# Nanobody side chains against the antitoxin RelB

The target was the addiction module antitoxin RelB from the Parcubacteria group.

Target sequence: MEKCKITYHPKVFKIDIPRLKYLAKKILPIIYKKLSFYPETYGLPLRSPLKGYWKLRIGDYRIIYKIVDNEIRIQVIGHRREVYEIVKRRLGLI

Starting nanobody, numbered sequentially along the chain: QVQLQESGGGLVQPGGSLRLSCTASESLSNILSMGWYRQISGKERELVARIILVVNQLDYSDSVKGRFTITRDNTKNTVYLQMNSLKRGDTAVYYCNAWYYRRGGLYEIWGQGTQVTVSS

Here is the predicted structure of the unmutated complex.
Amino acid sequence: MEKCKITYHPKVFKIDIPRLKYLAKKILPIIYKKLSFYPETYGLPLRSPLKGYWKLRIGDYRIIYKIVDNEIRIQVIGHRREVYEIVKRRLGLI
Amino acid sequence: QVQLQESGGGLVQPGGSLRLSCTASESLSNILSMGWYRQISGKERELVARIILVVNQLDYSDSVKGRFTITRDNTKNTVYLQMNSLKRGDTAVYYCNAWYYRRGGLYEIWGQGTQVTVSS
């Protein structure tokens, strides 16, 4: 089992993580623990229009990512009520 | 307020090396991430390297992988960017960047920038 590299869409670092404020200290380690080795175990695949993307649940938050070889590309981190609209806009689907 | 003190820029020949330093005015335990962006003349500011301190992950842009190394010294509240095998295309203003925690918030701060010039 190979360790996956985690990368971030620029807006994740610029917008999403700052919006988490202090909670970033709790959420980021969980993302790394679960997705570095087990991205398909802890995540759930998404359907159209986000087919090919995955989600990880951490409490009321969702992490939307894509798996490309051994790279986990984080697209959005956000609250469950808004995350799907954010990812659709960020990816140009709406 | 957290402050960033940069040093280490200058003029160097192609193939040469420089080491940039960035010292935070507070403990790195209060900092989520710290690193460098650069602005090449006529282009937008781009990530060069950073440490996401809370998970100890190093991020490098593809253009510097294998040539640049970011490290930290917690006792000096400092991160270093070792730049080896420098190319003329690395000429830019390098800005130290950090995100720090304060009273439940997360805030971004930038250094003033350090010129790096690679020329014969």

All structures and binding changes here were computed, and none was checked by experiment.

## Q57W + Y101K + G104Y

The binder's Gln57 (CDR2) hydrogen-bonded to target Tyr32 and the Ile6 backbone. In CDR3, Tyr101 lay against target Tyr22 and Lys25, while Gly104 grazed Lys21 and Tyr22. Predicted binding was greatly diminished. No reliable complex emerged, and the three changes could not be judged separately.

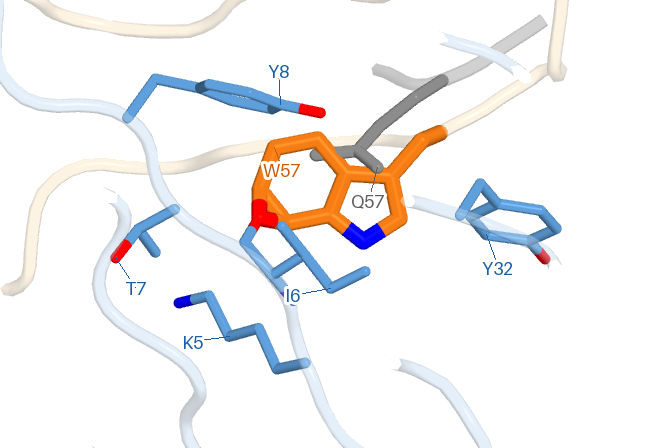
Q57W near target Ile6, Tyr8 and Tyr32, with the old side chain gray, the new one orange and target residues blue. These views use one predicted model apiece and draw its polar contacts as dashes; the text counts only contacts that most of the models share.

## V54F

══════════

How to complete this task:
Every line in the data above that contains the word "Amino" should be copied.

Final answer:
Amino acid sequence: MEKCKITYHPKVFKIDIPRLKYLAKKILPIIYKKLSFYPETYGLPLRSPLKGYWKLRIGDYRIIYKIVDNEIRIQVIGHRREVYEIVKRRLGLI
Amino acid sequence: QVQLQESGGGLVQPGGSLRLSCTASESLSNILSMGWYRQISGKERELVARIILVVNQLDYSDSVKGRFTITRDNTKNTVYLQMNSLKRGDTAVYYCNAWYYRRGGLYEIWGQGTQVTVSS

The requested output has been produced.